WHAT YOU ARE ASKED TO DO – Leaving out the pictures, copy each record below exactly.

INFORMATION SHOWN –

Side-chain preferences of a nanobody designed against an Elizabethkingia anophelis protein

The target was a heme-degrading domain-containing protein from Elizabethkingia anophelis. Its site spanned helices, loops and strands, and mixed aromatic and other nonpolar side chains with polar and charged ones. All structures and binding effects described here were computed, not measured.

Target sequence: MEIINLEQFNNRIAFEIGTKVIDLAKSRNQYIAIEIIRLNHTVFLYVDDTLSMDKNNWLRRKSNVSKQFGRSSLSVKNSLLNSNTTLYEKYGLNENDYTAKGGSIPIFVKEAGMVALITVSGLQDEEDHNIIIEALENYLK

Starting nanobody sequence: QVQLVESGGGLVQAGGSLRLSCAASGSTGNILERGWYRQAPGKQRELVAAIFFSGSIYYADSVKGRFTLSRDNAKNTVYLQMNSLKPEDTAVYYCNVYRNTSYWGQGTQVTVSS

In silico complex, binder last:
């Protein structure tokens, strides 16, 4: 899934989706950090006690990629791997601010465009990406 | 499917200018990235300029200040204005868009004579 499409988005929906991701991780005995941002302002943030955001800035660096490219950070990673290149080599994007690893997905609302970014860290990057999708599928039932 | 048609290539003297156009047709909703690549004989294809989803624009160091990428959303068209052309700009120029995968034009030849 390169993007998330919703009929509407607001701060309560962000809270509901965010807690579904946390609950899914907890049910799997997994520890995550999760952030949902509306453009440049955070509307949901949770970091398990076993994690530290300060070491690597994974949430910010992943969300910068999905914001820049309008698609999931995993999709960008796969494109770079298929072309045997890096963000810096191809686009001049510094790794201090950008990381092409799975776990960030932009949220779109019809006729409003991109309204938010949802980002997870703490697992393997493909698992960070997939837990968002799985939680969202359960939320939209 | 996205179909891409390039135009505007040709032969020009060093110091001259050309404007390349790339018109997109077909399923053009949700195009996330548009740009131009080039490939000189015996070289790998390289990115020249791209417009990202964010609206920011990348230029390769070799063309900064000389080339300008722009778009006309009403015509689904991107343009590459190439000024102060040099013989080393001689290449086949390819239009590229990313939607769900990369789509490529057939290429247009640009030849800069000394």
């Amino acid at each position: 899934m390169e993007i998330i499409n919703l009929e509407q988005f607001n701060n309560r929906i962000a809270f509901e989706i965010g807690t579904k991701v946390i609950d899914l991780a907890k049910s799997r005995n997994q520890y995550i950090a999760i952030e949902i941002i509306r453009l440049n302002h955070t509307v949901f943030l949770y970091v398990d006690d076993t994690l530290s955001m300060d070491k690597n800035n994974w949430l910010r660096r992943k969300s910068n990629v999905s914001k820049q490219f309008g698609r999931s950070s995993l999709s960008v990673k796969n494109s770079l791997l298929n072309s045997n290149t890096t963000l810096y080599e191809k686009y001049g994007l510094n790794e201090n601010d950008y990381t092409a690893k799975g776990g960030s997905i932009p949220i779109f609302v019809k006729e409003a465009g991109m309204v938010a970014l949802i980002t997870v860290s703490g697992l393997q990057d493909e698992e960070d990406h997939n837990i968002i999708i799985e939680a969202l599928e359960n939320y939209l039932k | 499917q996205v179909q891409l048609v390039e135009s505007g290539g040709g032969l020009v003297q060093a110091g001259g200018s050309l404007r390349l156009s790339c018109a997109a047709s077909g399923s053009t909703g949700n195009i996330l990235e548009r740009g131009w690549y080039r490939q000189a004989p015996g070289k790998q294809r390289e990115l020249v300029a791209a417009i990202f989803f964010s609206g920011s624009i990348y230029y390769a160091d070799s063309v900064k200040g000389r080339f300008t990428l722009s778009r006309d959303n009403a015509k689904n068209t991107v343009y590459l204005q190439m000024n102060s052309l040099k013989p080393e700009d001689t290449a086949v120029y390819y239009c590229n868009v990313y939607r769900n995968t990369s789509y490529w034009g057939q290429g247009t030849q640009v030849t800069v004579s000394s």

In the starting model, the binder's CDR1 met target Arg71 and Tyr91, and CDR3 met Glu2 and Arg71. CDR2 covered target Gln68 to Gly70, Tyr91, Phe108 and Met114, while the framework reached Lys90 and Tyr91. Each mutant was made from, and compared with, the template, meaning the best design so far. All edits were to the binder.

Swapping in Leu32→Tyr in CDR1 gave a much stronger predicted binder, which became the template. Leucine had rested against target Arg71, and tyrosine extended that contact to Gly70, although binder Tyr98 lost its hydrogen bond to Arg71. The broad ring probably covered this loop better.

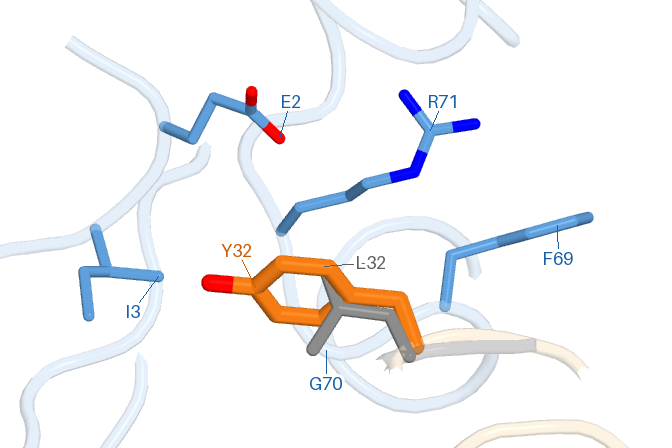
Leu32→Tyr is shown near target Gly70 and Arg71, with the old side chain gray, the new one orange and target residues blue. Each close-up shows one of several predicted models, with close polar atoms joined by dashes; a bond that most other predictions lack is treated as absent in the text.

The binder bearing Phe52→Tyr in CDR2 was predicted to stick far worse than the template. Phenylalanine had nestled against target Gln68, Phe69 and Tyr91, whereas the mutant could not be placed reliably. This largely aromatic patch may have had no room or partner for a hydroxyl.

SOLUTION –
Side-chain preferences of a nanobody designed against an Elizabethkingia anophelis protein

The target was a heme-degrading domain-containing protein from Elizabethkingia anophelis. Its site spanned helices, loops and strands, and mixed aromatic and other nonpolar side chains with polar and charged ones. All structures and binding effects described here were computed, not measured.

Target sequence: MEIINLEQFNNRIAFEIGTKVIDLAKSRNQYIAIEIIRLNHTVFLYVDDTLSMDKNNWLRRKSNVSKQFGRSSLSVKNSLLNSNTTLYEKYGLNENDYTAKGGSIPIFVKEAGMVALITVSGLQDEEDHNIIIEALENYLK

Starting nanobody sequence: QVQLVESGGGLVQAGGSLRLSCAASGSTGNILERGWYRQAPGKQRELVAAIFFSGSIYYADSVKGRFTLSRDNAKNTVYLQMNSLKPEDTAVYYCNVYRNTSYWGQGTQVTVSS

In silico complex, binder last:
């Protein structure tokens, strides 16, 4: 899934989706950090006690990629791997601010465009990406 | 499917200018990235300029200040204005868009004579 499409988005929906991701991780005995941002302002943030955001800035660096490219950070990673290149080599994007690893997905609302970014860290990057999708599928039932 | 048609290539003297156009047709909703690549004989294809989803624009160091990428959303068209052309700009120029995968034009030849 390169993007998330919703009929509407607001701060309560962000809270509901965010807690579904946390609950899914907890049910799997997994520890995550999760952030949902509306453009440049955070509307949901949770970091398990076993994690530290300060070491690597994974949430910010992943969300910068999905914001820049309008698609999931995993999709960008796969494109770079298929072309045997890096963000810096191809686009001049510094790794201090950008990381092409799975776990960030932009949220779109019809006729409003991109309204938010949802980002997870703490697992393997493909698992960070997939837990968002799985939680969202359960939320939209 | 996205179909891409390039135009505007040709032969020009060093110091001259050309404007390349790339018109997109077909399923053009949700195009996330548009740009131009080039490939000189015996070289790998390289990115020249791209417009990202964010609206920011990348230029390769070799063309900064000389080339300008722009778009006309009403015509689904991107343009590459190439000024102060040099013989080393001689290449086949390819239009590229990313939607769900990369789509490529057939290429247009640009030849800069000394």
């Amino acid at each position: 899934m390169e993007i998330i499409n919703l009929e509407q988005f607001n701060n309560r929906i962000a809270f509901e989706i965010g807690t579904k991701v946390i609950d899914l991780a907890k049910s799997r005995n997994q520890y995550i950090a999760i952030e949902i941002i509306r453009l440049n302002h955070t509307v949901f943030l949770y970091v398990d006690d076993t994690l530290s955001m300060d070491k690597n800035n994974w949430l910010r660096r992943k969300s910068n990629v999905s914001k820049q490219f309008g698609r999931s950070s995993l999709s960008v990673k796969n494109s770079l791997l298929n072309s045997n290149t890096t963000l810096y080599e191809k686009y001049g994007l510094n790794e201090n601010d950008y990381t092409a690893k799975g776990g960030s997905i932009p949220i779109f609302v019809k006729e409003a465009g991109m309204v938010a970014l949802i980002t997870v860290s703490g697992l393997q990057d493909e698992e960070d990406h997939n837990i968002i999708i799985e939680a969202l599928e359960n939320y939209l039932k | 499917q996205v179909q891409l048609v390039e135009s505007g290539g040709g032969l020009v003297q060093a110091g001259g200018s050309l404007r390349l156009s790339c018109a997109a047709s077909g399923s053009t909703g949700n195009i996330l990235e548009r740009g131009w690549y080039r490939q000189a004989p015996g070289k790998q294809r390289e990115l020249v300029a791209a417009i990202f989803f964010s609206g920011s624009i990348y230029y390769a160091d070799s063309v900064k200040g000389r080339f300008t990428l722009s778009r006309d959303n009403a015509k689904n068209t991107v343009y590459l204005q190439m000024n102060s052309l040099k013989p080393e700009d001689t290449a086949v120029y390819y239009c590229n868009v990313y939607r769900n995968t990369s789509y490529w034009g057939q290429g247009t030849q640009v030849t800069v004579s000394s």

In the starting model, the binder's CDR1 met target Arg71 and Tyr91, and CDR3 met Glu2 and Arg71. CDR2 covered target Gln68 to Gly70, Tyr91, Phe108 and Met114, while the framework reached Lys90 and Tyr91. Each mutant was made from, and compared with, the template, meaning the best design so far. All edits were to the binder.

Swapping in Leu32→Tyr in CDR1 gave a much stronger predicted binder, which became the template. Leucine had rested against target Arg71, and tyrosine extended that contact to Gly70, although binder Tyr98 lost its hydrogen bond to Arg71. The broad ring probably covered this loop better.

Leu32→Tyr is shown near target Gly70 and Arg71, with the old side chain gray, the new one orange and target residues blue. Each close-up shows one of several predicted models, with close polar atoms joined by dashes; a bond that most other predictions lack is treated as absent in the text.

The binder bearing Phe52→Tyr in CDR2 was predicted to stick far worse than the template. Phenylalanine had nestled against target Gln68, Phe69 and Tyr91, whereas the mutant could not be placed reliably. This largely aromatic patch may have had no room or partner for a hydroxyl.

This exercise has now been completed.